Gibraltar, Britain's overseas territory at the foot of the Iberian Peninsula, is the site of a dispute threatening to challenge free movement of the people, one of the four pillars of the treaty of Rome. Currently EU citizens crossing the border between Gibraltar and Spain can be kept waiting for as long as eight hours with two-three hour queues almost the norm. There is absolutely no excuse for such behaviour.
Discrimination against Gibraltar is not new: they waited 25 years to get the right to vote in European Elections and even this required a decision by the European court of human rights in 1999 to force a UK government worried about Madrid's reaction to allow the people of Gibraltar to vote for the first time in June 2004.

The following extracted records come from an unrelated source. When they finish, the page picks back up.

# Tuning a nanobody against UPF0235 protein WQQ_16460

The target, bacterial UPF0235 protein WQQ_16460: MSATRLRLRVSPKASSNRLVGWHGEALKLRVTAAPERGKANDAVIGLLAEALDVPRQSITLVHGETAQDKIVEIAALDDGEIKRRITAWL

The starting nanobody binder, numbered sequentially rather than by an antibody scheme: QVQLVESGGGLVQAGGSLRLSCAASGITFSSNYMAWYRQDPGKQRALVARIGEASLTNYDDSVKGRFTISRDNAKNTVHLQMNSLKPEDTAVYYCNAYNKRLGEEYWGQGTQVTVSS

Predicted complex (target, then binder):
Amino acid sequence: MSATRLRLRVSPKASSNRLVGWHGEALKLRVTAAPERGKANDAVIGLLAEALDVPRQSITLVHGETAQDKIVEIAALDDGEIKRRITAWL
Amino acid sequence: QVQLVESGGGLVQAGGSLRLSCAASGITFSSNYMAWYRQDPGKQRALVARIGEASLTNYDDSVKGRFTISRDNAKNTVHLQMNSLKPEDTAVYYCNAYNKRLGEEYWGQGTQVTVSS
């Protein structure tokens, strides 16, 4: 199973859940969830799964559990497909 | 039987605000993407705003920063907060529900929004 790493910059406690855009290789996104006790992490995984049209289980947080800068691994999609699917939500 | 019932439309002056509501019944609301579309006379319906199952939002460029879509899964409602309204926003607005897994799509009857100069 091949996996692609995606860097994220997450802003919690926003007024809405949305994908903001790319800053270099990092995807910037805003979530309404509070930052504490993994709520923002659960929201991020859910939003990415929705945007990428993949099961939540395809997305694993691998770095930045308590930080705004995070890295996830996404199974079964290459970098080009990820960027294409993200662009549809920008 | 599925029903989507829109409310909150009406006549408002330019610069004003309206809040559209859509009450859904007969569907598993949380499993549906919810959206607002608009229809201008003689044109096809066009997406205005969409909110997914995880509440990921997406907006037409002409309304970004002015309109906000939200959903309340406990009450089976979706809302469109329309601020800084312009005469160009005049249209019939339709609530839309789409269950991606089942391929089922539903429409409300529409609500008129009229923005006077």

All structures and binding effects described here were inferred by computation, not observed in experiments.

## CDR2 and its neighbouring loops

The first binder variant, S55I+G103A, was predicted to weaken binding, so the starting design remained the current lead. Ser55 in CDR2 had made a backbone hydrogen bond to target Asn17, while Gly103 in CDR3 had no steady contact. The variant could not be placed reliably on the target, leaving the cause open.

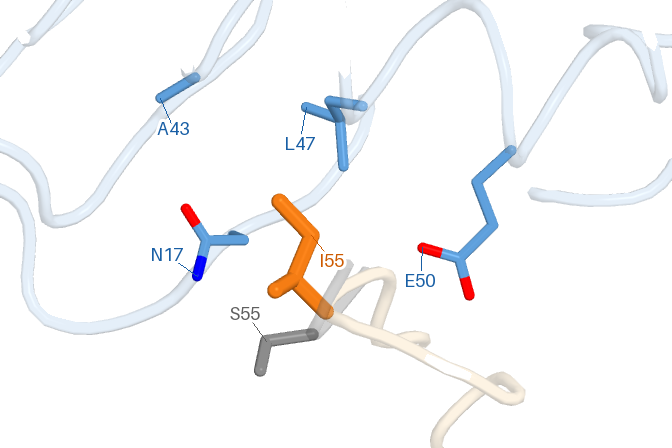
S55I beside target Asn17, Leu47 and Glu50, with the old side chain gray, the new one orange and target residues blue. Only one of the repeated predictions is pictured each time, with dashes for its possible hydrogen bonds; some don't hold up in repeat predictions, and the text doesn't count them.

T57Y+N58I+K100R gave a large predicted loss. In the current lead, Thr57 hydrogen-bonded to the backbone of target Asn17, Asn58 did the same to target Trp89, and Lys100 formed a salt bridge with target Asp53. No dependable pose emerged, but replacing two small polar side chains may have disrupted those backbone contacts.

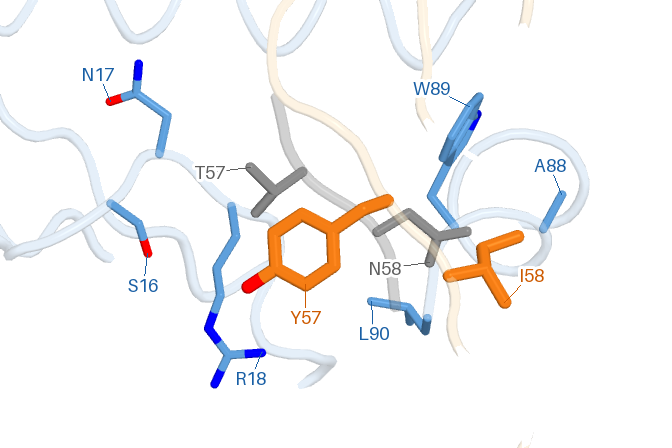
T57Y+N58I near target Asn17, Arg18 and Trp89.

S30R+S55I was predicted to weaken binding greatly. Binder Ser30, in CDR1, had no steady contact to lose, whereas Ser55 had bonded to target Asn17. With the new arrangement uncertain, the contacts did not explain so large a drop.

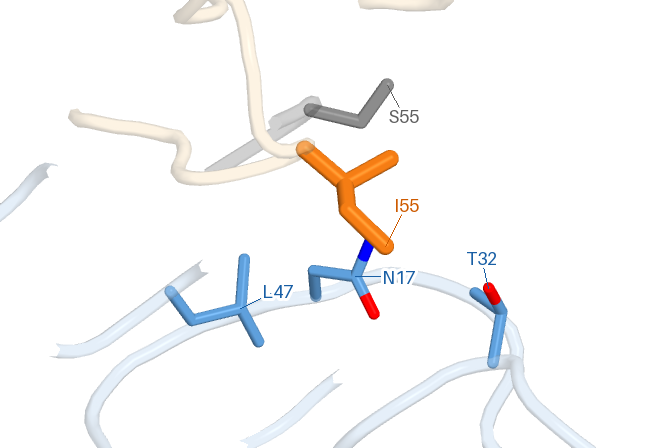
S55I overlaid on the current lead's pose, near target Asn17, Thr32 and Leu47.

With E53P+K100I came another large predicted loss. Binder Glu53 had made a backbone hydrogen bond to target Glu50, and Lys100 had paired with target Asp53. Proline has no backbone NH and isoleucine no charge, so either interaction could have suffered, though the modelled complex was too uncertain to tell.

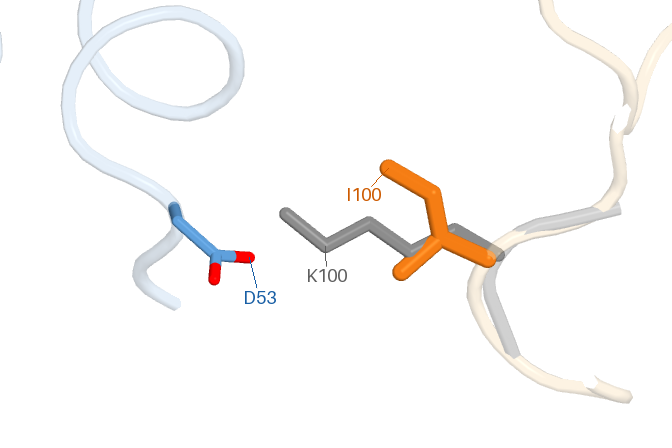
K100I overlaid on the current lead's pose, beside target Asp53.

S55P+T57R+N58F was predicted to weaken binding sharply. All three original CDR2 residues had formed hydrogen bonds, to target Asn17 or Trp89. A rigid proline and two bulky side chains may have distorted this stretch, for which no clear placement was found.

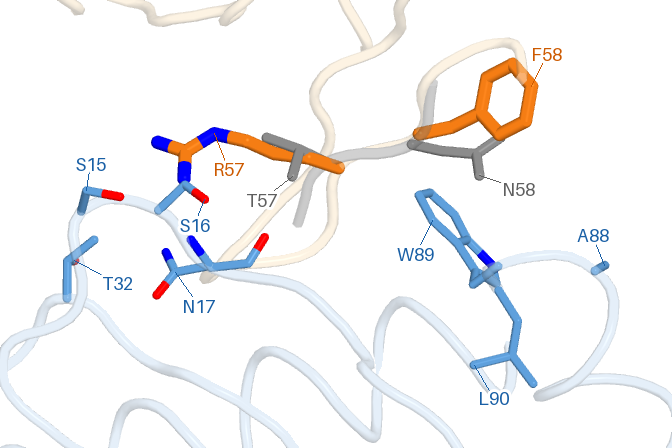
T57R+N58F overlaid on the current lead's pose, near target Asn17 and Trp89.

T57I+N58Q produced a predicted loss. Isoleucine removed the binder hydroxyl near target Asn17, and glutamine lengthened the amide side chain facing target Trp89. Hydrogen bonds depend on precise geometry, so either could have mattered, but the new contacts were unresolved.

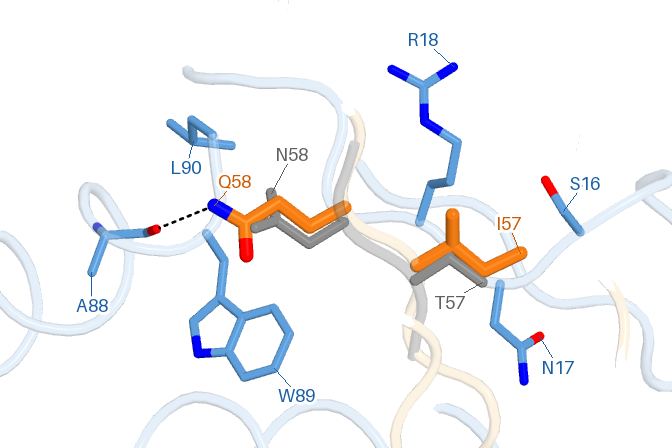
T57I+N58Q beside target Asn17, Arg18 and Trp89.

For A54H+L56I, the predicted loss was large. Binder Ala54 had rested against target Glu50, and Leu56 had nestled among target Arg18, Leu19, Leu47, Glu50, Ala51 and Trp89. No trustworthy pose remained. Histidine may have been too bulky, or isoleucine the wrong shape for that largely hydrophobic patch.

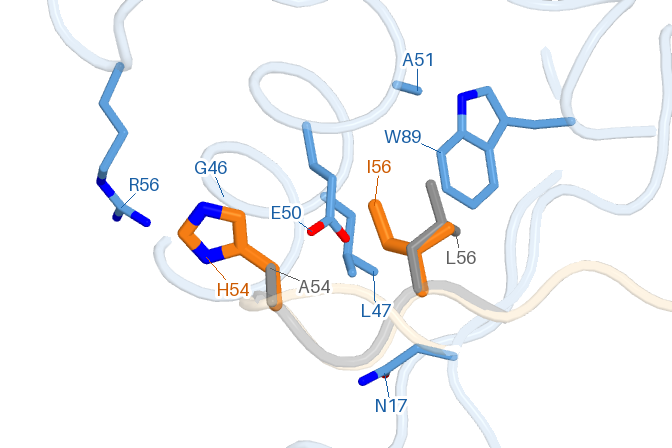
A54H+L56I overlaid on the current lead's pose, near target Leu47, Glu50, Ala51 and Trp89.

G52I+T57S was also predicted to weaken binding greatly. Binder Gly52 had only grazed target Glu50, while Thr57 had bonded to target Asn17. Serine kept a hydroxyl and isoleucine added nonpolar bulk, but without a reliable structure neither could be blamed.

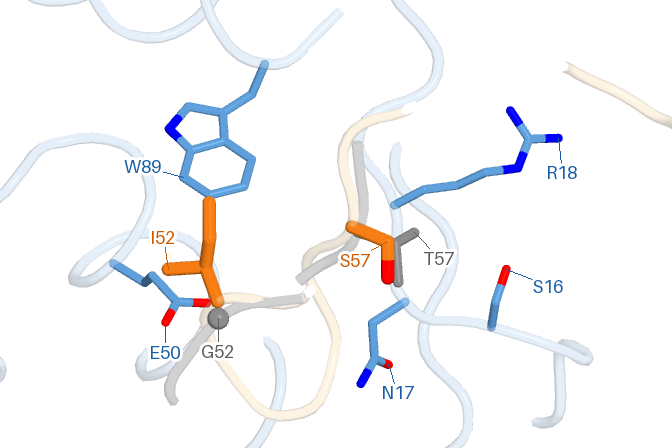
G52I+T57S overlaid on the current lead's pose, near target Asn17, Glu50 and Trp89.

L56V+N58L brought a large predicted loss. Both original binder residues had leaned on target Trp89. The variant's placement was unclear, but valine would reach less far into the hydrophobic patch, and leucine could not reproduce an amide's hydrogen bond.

Throughout all this period Gibraltar had a better track record of transposing relevant EU directives than a number of member states. One hopes the commission will not allow this issue to fester in the same way.
It's clear that the Spanish actions bear little relation to their ostensive purpose of customs control. The new draconian regime immediately followed a totally unrelated dispute over a new artificial reef built by Gibraltar near the maritime border. After all if it's about controlling smuggling from Gibraltar it's difficult to understand why the queues to enter Gibraltar can be as long as those to leave. Rarely do criminals smuggle goods from high to low tax regimes.
Only after hundreds of complaints by aggrieved citizens and the intervention of both the Gibraltar and UK governments did the commission finally react with a belated fact-finding mission. Many of the facts were already clear.
Last Summer in answering a question from MEP colleague Claude Moraes the commission clearly laid down Spain's entitlement, 'all people entering and exiting the Schengen area, including those enjoying the union right of free movement, should undergo a minimum check to establish their identities on the basis of the production or presentation of their travel documents'.
The report made a series of recommendations with six-month grace for implementation. The commission has offered financial assistance to the Spanish authorities removing one excuse not to act. Despite this - four months on - little has changed for the better, with now even pedestrian queues hours long of cross-frontier workers, families with children and even disabled people. Spain claims inspections are intelligence-driven, yet Spanish companies regularly receive advanced notice of disruptions. If only all smugglers worked to a timetable.
There is an opportunity for a rising tide to float all ships. Gibraltar's expanding economy in online gaming, financial services and tourism can bring increased prosperity to the wider region with growing demands for cross-border workers and rising incomes spent locally.
The frontier queues threaten Spanish jobs, those who are consistently delayed from getting to work in Gibraltar and those in the Spanish travel industry bringing people to the Rock.
Whatever the endless history in the 21st century people have the right to determine their own futures. Back to the Future was a film not a political programme and the sooner Madrid realises it the better for everyone concerned - including the Spaniards in the region.